Only later did I realize the humor in Frank’s story about giving advise to the lovelorn.
July 4th, 2014 at 6:34 pm
Yes, Frank was certainly one of a kind, and hard to forget. I don’t think he ever forgot anyone’s name. At PulpCon he would always have a nice greeting. He will be missed. BTW, I buy pulps to read (g), and thankfully never tried to collect the high price mint condition magazines. But I love to see the old magazines in mint. Sigh.
July 4th, 2014 at 10:31 pm
Tom, I feel the same concerning fine condition pulps. It’s great to see them is such nice condition but I also want to read them. I steer clear of magazines that are brown and brittle. I hate to turn a page and see it break off!
July 5th, 2014 at 3:37 pm
Great article Walker.Frank was a good guy and had a great collection.It is sad to see the old collectors go.Especially as I am one of them!
July 5th, 2014 at 3:42 pm
Yes, I know what you mean Digges. I want the old timers to live long happy lives, the longer the better. It gives me hope for the future because if they can live long, maybe I can too.

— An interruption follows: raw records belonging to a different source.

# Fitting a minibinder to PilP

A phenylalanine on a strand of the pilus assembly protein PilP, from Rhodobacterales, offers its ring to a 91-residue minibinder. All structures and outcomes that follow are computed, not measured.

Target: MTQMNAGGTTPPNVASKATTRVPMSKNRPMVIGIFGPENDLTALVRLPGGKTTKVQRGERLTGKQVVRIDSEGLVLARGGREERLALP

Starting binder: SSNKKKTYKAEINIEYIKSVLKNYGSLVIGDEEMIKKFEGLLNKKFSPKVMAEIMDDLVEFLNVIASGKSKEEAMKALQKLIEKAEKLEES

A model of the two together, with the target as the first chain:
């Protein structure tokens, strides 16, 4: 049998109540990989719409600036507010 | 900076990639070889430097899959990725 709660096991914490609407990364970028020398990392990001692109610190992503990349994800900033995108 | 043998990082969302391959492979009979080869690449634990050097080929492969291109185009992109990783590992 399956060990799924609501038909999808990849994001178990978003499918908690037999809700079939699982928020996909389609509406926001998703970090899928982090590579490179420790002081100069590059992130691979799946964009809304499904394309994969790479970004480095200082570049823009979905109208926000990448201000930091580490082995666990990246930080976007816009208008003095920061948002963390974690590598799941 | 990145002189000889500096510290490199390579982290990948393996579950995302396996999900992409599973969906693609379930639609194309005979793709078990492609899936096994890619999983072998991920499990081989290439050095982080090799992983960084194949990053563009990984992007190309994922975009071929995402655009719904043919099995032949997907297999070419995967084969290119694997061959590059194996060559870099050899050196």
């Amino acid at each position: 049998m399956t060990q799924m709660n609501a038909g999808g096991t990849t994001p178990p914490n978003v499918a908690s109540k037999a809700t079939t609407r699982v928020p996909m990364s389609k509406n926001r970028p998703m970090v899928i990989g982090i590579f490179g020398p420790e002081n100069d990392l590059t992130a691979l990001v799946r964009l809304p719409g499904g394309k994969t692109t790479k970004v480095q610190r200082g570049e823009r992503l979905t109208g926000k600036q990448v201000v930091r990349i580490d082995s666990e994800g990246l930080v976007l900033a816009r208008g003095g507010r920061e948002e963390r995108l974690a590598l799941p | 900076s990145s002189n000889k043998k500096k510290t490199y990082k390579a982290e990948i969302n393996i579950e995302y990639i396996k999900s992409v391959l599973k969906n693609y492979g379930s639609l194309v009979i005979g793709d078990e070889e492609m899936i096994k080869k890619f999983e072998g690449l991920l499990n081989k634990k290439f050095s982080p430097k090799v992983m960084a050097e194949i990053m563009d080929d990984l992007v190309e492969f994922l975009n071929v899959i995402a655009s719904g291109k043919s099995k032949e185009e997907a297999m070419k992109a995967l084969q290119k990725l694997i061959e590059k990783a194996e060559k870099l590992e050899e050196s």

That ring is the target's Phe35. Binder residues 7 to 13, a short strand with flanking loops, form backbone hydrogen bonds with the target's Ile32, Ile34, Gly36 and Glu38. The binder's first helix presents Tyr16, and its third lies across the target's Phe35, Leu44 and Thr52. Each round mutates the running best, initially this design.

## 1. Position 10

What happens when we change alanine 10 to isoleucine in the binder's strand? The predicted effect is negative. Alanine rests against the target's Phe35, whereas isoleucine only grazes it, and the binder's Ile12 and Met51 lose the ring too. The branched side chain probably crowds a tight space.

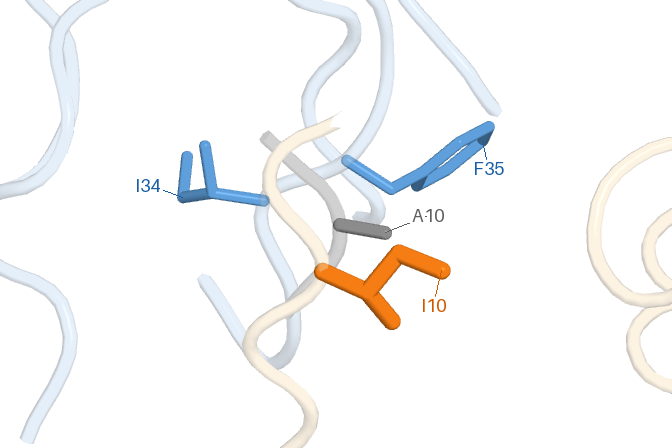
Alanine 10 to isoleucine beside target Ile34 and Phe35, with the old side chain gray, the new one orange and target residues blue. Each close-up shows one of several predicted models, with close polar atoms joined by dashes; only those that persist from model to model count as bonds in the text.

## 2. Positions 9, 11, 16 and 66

July 5th, 2014 at 11:18 pm
Frank and I became friends in 1979. We talked about art and illustration (which I have done for a living since 1986) and stereo equipment. He would send me duplicate albums from his collection and one Xmas sent me his Japanese Odeon ‘Abbey Road’ cd which was worth $300. We used to burn up the phone lines. It thrills me to read the stories of him as a pulp collector because it barely came up in our hundreds of conversations. It’s as if he’s still alive and I’m finding out new things about him.

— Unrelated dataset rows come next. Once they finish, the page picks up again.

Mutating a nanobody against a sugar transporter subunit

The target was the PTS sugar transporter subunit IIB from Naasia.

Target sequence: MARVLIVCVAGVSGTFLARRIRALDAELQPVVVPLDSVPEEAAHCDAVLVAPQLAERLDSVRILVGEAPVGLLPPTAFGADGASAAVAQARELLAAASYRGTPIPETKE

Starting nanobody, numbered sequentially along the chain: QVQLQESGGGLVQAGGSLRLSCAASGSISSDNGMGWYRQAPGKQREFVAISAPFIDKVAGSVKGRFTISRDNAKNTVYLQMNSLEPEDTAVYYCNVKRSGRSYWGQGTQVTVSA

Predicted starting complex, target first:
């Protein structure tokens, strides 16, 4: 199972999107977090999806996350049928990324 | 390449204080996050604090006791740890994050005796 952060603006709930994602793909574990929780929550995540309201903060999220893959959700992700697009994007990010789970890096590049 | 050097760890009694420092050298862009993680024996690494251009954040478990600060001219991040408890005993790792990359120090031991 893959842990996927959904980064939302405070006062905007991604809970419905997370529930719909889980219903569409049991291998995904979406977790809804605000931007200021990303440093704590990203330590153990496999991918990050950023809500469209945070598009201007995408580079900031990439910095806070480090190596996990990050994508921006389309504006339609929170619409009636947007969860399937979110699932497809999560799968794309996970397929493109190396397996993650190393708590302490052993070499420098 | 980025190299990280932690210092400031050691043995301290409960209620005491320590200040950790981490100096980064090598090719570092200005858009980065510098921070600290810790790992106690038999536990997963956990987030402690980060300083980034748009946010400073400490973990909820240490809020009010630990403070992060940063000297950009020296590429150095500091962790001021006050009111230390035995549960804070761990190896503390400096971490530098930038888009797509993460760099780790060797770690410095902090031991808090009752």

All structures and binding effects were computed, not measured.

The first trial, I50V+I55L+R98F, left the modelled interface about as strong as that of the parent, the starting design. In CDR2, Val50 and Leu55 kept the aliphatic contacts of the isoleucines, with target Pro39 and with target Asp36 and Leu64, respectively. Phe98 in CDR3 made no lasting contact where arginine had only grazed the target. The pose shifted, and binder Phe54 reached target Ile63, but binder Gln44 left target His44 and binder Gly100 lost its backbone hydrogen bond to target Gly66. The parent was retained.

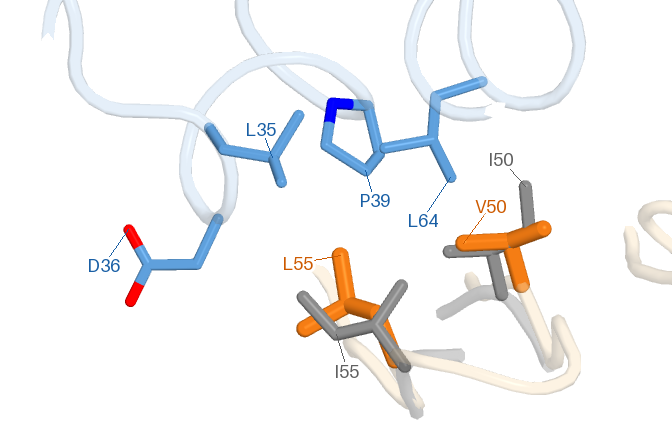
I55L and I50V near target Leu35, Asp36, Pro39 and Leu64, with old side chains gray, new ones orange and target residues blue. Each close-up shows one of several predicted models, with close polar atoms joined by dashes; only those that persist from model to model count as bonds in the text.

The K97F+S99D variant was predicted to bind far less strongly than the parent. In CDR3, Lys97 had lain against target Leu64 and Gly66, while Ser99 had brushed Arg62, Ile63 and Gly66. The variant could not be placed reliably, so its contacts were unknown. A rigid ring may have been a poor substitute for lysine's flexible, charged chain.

Oh, and I’ve seen him asleep wearing that hat. What a great and funny guy he was. Harvey Milk was blessed to have him as a friend and speechwriter!
July 6th, 2014 at 1:14 am
Frank had a great sense of humor and often saw the funny side of things. At the annual Pulpcons he was always very positive and glad to see other collectors. He will be missed.
July 8th, 2014 at 10:11 am
Walker Martin writes a nice tribute about Frank Robinson, a renowned collector of the pulps. We all knew Frank from the Pulp conventions & had fun. Frank was a very talented writer. I enjoyed some of his SF stories that were plays at the conventions.
July 8th, 2014 at 5:31 pm
The NY Times had an obituary for Frank on July 6(Google Frank Robinson–NY Times Obituary) and it covered his work and life. Strangely enough, it did not mention one of the true passions in his life–his desire to collect perfect condition pulps.

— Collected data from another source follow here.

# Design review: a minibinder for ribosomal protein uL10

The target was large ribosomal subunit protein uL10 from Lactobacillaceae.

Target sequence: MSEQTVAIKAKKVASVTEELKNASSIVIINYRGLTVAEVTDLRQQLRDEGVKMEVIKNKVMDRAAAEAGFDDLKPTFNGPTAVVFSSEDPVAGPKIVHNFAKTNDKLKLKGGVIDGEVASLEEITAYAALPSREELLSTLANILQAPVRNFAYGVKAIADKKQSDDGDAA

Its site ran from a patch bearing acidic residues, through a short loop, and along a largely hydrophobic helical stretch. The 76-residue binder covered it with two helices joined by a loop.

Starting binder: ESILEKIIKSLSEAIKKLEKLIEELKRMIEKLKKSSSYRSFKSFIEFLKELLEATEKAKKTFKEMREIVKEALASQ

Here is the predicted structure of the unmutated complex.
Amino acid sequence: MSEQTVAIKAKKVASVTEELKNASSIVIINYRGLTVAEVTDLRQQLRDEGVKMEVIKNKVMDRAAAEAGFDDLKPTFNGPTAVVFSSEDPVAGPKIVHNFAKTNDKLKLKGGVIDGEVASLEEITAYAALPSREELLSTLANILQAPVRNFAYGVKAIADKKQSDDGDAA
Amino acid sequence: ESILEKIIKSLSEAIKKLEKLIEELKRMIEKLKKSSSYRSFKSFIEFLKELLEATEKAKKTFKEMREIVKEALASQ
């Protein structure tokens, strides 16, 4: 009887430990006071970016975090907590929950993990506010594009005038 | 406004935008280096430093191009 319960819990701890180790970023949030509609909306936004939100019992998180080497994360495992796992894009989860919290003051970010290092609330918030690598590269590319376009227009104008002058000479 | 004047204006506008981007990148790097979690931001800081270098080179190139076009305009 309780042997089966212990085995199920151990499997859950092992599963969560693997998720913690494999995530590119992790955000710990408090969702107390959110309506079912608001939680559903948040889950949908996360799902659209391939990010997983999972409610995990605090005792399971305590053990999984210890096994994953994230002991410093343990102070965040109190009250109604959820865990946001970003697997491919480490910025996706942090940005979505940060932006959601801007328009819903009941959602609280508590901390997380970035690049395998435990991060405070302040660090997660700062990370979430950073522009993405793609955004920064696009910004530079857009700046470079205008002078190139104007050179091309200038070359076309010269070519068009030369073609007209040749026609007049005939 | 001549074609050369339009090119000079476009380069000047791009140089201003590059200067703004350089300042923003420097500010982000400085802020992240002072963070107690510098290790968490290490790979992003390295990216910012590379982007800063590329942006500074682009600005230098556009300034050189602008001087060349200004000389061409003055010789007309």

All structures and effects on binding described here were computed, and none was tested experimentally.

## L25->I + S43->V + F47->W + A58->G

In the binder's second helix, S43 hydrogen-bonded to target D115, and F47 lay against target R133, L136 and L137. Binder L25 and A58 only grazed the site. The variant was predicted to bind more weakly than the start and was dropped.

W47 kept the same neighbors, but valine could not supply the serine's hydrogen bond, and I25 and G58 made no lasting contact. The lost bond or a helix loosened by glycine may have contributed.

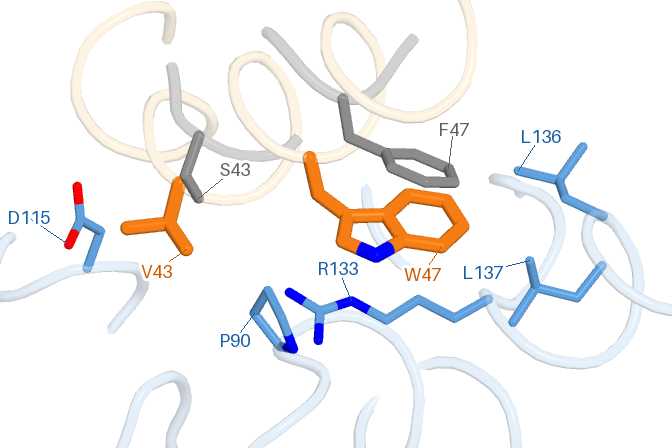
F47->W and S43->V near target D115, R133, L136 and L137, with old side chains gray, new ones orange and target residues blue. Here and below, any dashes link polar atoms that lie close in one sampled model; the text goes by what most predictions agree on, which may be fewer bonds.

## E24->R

I’ve also been told that the Pulpfest convention will be honoring Frank’s life with a discussion titled “Remembering Frank Robinson”. The convention book will also have an article.
July 14th, 2014 at 8:08 am
As an artist portrays a person with his paints, Walker captured in words a key aspect of Frank Robinson: through the decades, Robinson stayed as fresh and crisp as the pages of the magazines that he sought.
July 14th, 2014 at 10:00 am
Daryl has a good point about Frank Robinson. Even in his 80’s Frank maintained a youthful enthusiasm about the pulps even though they were even older than he was. Maybe that’s the secret for living a long life and being young at heart, collect white page pulps!